Start of Block

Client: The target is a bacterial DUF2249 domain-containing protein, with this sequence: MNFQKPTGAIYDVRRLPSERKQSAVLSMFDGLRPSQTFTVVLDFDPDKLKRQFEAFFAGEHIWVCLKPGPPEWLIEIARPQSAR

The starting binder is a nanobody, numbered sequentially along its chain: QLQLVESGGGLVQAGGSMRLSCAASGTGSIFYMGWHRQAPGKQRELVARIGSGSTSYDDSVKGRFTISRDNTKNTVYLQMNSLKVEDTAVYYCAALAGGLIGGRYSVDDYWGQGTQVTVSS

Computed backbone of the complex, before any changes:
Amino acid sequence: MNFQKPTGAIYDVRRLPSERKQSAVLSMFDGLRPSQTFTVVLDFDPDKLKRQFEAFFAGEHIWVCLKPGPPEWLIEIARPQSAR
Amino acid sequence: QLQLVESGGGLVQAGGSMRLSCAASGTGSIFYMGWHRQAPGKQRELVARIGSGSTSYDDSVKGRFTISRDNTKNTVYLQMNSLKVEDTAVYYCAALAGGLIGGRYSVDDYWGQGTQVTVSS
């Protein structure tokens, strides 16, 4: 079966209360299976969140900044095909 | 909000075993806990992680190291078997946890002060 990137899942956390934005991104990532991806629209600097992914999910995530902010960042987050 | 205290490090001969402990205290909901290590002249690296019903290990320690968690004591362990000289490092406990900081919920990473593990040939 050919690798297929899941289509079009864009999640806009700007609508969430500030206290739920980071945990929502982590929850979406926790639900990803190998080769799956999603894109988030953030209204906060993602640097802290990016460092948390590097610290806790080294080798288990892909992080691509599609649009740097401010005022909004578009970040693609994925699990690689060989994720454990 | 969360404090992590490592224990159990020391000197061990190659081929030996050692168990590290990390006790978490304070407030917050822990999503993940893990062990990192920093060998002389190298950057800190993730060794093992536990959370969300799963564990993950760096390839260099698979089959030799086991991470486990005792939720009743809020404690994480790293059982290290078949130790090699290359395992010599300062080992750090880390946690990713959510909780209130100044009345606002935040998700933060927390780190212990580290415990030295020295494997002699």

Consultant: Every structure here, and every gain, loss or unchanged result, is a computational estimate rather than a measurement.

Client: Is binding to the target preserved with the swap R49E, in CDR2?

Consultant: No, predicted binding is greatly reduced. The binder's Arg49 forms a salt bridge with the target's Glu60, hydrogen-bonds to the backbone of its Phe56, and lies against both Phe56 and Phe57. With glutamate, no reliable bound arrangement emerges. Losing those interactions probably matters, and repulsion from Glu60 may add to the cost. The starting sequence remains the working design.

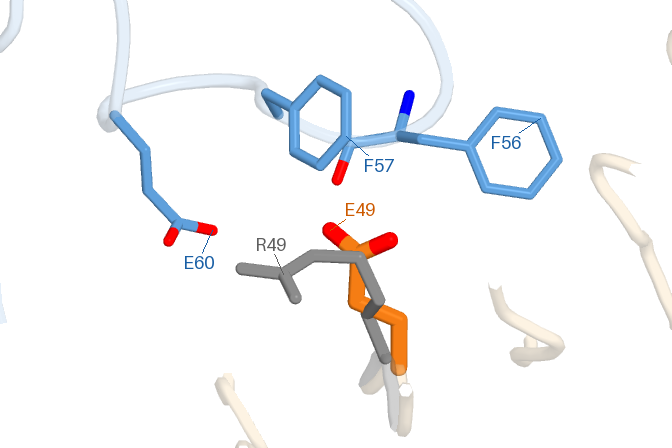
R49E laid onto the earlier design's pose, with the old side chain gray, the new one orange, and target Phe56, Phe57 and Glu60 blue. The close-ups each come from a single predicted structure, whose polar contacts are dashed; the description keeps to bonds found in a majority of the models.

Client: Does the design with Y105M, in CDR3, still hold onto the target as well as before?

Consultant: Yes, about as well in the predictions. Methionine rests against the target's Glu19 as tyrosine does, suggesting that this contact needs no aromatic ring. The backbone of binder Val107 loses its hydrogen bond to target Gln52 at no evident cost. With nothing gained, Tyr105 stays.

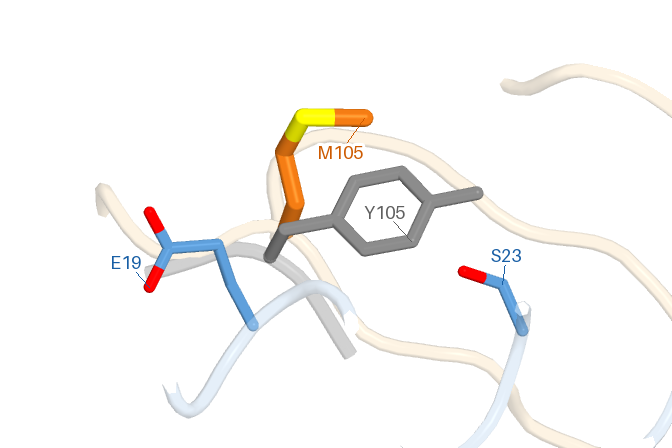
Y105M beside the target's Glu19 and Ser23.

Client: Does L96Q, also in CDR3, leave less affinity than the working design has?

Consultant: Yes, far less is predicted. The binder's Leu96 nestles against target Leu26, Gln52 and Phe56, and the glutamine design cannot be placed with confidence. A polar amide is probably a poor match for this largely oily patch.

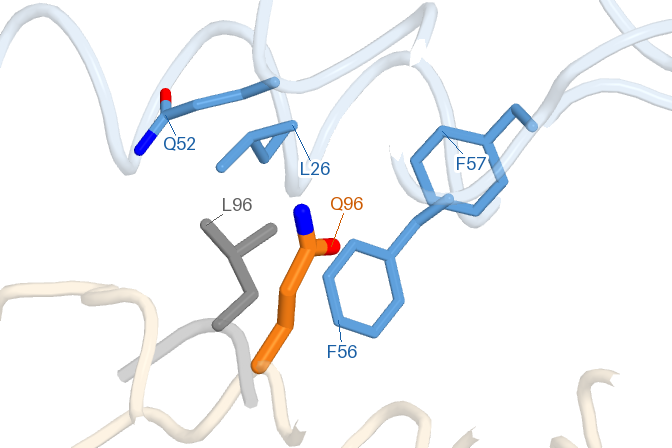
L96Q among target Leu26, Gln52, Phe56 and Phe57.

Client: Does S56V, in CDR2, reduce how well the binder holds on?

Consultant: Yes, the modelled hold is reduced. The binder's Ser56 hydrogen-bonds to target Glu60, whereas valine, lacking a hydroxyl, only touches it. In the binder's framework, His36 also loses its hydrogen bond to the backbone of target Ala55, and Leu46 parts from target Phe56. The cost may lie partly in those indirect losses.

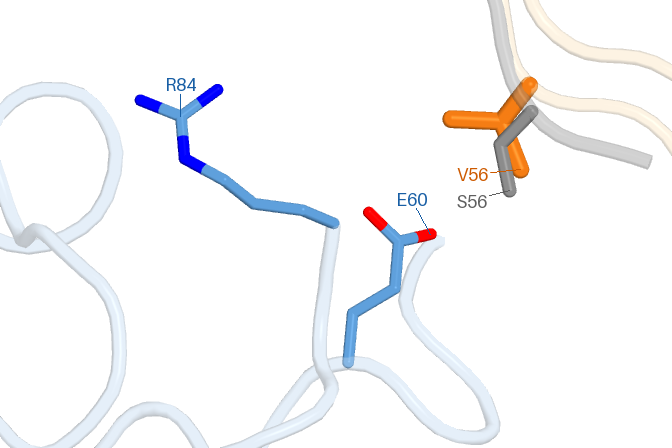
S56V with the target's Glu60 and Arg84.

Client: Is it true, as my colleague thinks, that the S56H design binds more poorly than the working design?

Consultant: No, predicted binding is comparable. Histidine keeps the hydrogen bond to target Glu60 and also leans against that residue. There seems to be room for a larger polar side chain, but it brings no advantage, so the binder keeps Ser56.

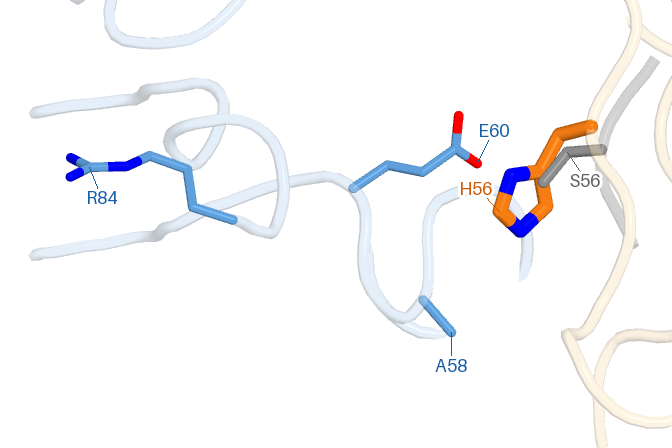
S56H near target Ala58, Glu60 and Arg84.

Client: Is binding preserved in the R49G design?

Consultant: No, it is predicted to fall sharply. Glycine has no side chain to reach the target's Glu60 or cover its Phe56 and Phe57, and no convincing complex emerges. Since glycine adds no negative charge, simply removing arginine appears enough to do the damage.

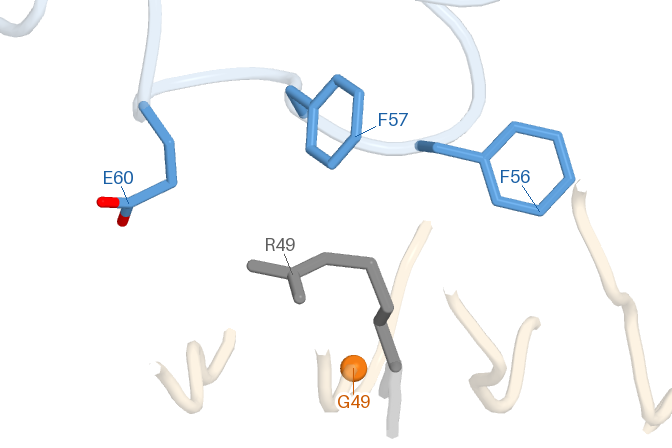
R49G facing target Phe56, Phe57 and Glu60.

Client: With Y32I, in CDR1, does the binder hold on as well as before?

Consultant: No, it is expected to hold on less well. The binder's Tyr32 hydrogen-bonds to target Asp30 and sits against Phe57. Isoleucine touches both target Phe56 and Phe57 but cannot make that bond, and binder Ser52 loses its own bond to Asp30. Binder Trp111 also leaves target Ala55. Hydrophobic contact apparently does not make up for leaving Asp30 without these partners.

End of Block

◆ Task instructions ◆
Copy exactly the stretch of data above from the line with "L96Q among target" through the line with "Consultant: Yes, the", and omit all other lines.

◆ Expected answer ◆
L96Q among target Leu26, Gln52, Phe56 and Phe57.

Client: Does S56V, in CDR2, reduce how well the binder holds on?

Consultant: Yes, the modelled hold is reduced. The binder's Ser56 hydrogen-bonds to target Glu60, whereas valine, lacking a hydroxyl, only touches it. In the binder's framework, His36 also loses its hydrogen bond to the backbone of target Ala55, and Leu46 parts from target Phe56. The cost may lie partly in those indirect losses.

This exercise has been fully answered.